The Plexus Mime Theatre, which gave the first of two performances at the Publick Playhouse last night, consists of two men and a woman -- Robert Morse, Joe Mori and Jyl Hewston -- who are, all three, appealing personalities of multiple skills. From the start, they make you want to like them -- they reach out to the audience and invite their complicity -- sometimes even their participation--in the evening's make-believe.

They are, moreover, ambitious in their reach. As last night's program of five contrasting sketches demonstrated, they propose to stretch mime beyond any of its traditional frameworks (this has been the thrust of the new wave of worldwide mime for the past decade or so) and concoct original, unconventional forms. In so doing, they draw upon many venerable sources of popular entertainment: vaudeville (slapstick, sight gags); the circus (clowning, juggling); commedia dell'arte (masks, stock character types); acrobatics (balancing feats, tumbling); and a plethora of other modes.

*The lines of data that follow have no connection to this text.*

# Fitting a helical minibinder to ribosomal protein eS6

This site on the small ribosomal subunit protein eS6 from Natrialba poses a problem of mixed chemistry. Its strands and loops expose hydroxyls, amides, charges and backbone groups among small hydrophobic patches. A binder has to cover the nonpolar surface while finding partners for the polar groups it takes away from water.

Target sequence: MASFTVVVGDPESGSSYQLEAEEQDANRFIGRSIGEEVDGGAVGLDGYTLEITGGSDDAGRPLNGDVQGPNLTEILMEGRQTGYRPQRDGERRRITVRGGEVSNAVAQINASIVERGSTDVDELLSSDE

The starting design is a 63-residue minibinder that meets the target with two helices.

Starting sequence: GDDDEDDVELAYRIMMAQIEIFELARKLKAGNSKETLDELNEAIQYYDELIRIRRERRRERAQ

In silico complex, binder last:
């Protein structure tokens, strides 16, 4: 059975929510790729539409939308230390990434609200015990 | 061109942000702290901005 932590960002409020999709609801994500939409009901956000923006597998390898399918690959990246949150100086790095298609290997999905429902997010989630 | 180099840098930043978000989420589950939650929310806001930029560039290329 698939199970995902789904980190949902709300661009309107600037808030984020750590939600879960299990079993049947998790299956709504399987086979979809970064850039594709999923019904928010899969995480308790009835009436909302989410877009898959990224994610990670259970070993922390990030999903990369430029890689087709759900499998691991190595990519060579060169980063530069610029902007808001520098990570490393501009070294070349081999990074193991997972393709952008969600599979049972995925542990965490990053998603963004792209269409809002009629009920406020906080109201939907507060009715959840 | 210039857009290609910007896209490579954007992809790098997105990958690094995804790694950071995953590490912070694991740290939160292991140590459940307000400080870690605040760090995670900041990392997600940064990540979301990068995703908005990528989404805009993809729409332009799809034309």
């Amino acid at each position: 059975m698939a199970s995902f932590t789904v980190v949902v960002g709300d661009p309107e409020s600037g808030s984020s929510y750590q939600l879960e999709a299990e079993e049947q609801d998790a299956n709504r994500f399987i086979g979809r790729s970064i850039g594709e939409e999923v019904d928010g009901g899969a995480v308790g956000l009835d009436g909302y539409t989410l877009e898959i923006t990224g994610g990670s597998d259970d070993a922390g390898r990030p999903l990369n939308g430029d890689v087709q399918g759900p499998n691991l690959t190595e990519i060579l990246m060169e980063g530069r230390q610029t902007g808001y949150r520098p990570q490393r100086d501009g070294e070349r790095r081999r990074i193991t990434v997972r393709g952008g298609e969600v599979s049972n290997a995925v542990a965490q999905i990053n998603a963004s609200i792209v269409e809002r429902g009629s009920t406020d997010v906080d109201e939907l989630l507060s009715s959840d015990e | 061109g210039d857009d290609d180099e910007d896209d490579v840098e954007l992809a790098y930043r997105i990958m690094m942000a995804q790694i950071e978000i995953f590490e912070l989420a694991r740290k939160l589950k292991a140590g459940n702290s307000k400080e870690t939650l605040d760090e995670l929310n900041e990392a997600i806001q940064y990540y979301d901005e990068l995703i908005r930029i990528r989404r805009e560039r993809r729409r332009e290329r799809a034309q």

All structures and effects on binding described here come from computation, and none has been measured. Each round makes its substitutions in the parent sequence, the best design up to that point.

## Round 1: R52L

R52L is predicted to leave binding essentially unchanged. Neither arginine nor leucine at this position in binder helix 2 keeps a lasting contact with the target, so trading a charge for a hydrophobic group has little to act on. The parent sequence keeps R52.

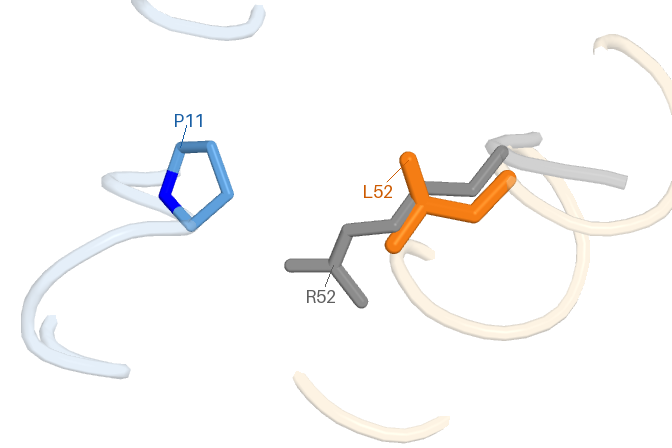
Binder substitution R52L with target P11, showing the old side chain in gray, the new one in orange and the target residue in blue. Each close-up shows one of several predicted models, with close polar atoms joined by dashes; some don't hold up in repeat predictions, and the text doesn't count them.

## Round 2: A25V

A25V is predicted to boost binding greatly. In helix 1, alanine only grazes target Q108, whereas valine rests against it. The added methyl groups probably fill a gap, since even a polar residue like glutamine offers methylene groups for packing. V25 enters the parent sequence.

Despite the seductiveness of the concept, the ideas -- on this occasion at least -- never quite seemed equaled by their realization. I hasten to add that this was my first encounter with the troupe, and it would be rash to generalize on this basis. For one thing, the sort of escalating excitement that can be generated when there's sufficient feedback between performers and spectators just didn't happen last night; the audience wasn't tiny, but neither was it large, and the responses didn't build. For another, the trio does many things well, but few things spectacularly so, and there are individual disparities -- Morse seemed the only one who could easily hold the stage on his own.

The most inventive piece -- spotty, but hilarious in its best moments -- was "The Kurlytov Family Cirkus," in which the three present themselves, speaking a droll pidgin-Russian, as an itinerant, borderline incompetent band of bumblers whose routines all follow Murphy's Law: Everything that can go wrong, does.